I pirati stanno bene insieme
La recente serie tv ideata da David Jenkins viene descritta come “period romantic comedy”. È facile capire da dove vengano le parti “period” e “comedy”: è una serie che segue le gesta raramente temibili di un gruppo di pirati scalcagnati e incapaci. Ad ogni modo, è la “romance” che ne costituisce il cuore, e che ci porta in posti molto meno scontati.
Our Flag Means Death si ispira alla vera figura storica di Stede Bonnet alias “The Gentleman Pirate”, un aristocratico dei Caraibi che, nei primi decenni del 1700, abbandonò la sua famiglia per darsi a una vita di crimine nautico a bordo della nave “Revenge”.
Il nostro Stede (Rhys Darby) è un bonaccione ingenuo, che non ha idea di cosa voglia dire veramente essere un pirata; ama le comodità di cui ha imbottito la nave (un’intera biblioteca su un vascello pirata? Un guardaroba all’ultima moda? Perché no), detesta la violenza, si fa regolarmente calpestare dai suoi sottomessi. Tra una disavventura e l’altra, Stede si fa involontariamente molti nemici e finisce per attirare le attenzioni di un pirata molto più cattivo, il leggendario Blackbeard (Taika Waititi, che è anche produttore). Oltre a Stede c’è un intero equipaggio da introdurre, dal segretario di bordo Lucius al cannibale nudista Buttons, dal giudizioso Oluwande al misterioso Jim. Ciascuno di loro, nel corso della stagione, riceve il suo momento di gloria, e spesso anche una trama laterale piuttosto consistente e che cambia il corso della storia principale. Con una crew così ricca da presentare, avrebbe senso che i primi episodi fossero abbastanza scarni dal punto di vista della trama, ma non è così: già nelle prime due puntate succede di tutto. In particolar modo, vengono immediatamente introdotti i big bad della stagione: Rory Kinnear nei panni dell’ammiraglio Nigel Badminton (e più tardi del fratello gemello Chauncey – forse Kinnear ha una fissa per i ruoli multipli?) e Robert “Con” O’Neill nel ruolo di Izzy Hands, il cattivissimo secondo in comando di Blackbeard. Il fatto che ci sia un cattivo, ma vero, che non fa ridere, dà una prima idea del tono unico con cui Our Flag Means Death è costruito: mentre è di base una comedy, e in quanto tale funziona perfettamente, i toni non sono sempre leggeri e la posta in gioco per i personaggi è concreta e serissima all’interno del loro universo. I pirati sono del tutto consci della tragedia delle loro situazioni individuali, e gli autori si regalano spazi di introspezione e momenti per parlare in tutta serietà di amicizia, identità, destino, paura.

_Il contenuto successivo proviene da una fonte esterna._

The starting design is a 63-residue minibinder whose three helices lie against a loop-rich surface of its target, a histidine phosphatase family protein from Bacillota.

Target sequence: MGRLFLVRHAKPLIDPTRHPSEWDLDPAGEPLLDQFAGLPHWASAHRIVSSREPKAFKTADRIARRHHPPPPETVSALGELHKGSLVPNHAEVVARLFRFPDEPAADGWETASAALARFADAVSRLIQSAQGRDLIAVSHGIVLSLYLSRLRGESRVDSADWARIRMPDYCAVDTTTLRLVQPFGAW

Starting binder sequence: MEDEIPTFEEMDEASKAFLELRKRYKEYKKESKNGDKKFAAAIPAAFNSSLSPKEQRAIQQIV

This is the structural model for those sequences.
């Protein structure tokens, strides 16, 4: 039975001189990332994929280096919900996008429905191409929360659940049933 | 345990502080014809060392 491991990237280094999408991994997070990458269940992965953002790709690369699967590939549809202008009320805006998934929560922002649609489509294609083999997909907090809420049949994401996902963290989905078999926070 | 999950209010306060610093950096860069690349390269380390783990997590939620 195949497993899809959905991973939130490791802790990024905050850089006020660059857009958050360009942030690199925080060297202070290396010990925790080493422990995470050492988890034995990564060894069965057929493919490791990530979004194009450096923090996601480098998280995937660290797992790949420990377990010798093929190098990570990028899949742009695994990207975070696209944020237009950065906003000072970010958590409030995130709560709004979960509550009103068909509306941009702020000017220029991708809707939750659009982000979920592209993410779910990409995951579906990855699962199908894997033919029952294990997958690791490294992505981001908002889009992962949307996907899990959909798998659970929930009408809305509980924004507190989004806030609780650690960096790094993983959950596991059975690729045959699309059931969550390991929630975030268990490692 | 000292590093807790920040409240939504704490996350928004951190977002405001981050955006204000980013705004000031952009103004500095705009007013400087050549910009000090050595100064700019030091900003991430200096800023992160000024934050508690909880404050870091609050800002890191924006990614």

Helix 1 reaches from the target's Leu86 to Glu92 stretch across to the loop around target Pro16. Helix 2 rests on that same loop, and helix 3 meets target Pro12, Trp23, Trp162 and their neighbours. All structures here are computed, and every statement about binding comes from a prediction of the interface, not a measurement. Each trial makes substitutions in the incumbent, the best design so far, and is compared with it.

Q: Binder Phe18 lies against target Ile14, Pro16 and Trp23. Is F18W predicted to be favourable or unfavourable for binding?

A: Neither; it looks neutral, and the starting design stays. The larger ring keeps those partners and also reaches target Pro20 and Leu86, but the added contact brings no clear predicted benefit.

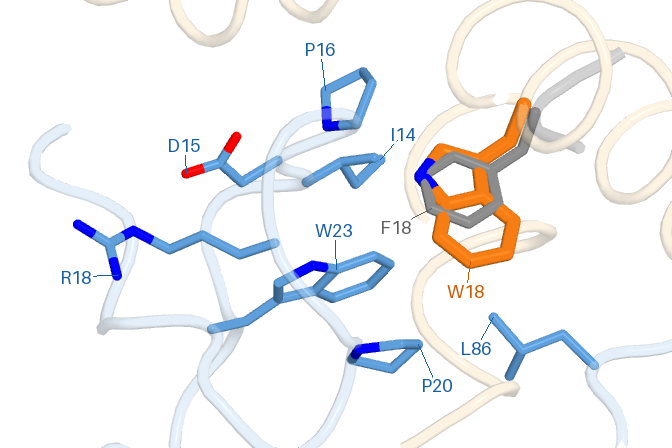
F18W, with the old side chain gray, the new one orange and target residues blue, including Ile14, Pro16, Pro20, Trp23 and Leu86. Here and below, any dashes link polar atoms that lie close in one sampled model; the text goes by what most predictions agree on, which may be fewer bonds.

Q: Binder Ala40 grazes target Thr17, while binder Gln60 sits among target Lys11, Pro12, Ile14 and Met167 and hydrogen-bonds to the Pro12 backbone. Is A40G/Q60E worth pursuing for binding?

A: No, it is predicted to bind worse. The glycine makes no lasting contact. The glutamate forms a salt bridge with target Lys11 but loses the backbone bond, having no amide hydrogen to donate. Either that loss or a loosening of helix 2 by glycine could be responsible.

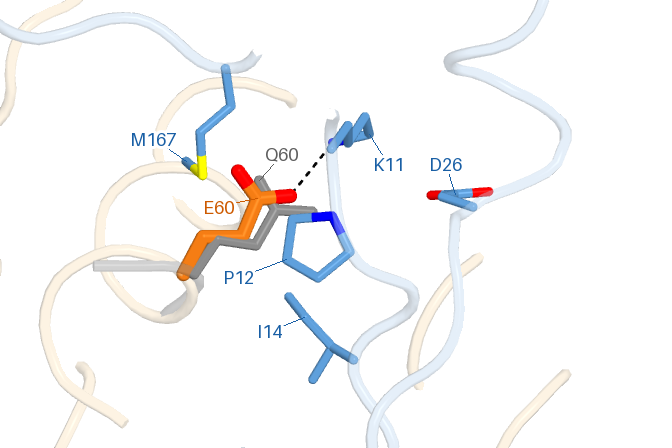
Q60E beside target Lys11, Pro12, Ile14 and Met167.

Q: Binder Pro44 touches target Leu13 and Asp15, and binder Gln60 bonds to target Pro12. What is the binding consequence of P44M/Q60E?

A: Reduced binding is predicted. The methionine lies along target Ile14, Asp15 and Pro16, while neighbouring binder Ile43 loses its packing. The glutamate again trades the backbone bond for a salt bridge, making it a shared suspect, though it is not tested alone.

Quello che ne esce è uno show completo, con personaggi completi: c’è molto di più di una comedy tradizionale sia a livello di trama, sia a livello di minutaggio, che supera sempre i 20 minuti classici, e a volte si avvicina più ai 40 di un drama. Al centro c’è ovviamente l’istantanea scintilla tra Stede e Blackbeard. La loro totale fascinazione l’uno per l’altro scivola presto in una bromance irresistibile. Ma ancor di più, la loro bromance si trasforma in una vera romance che – questo è un avviso a tutti i naviganti – farà commuovere anche i pirati più duri.
È parecchio imbarazzante doverlo dire nel 2022, ma è una soddisfazione immensa che, per una volta, gli autori non abbiano paura di buttarsi a pesce (perché sono pirati! Capito?) in una storia romantica queer in una serie che avrebbe potuto benissimo ammiccare alla queerness senza arrivare veramente al dunque. Ciò che è ancora più pregevole è che la relazione tra Blackbeard e Stede non è nemmeno l’unica storia queer a bordo della Revenge. Questi dieci episodi sono una storia di pirati, e anche una comedy coi fiocchi.Sono soprattutto una celebrazione di chi è diverso, emarginato, e del fatto che anche in mezzo al mare si può trovare la propria famiglia.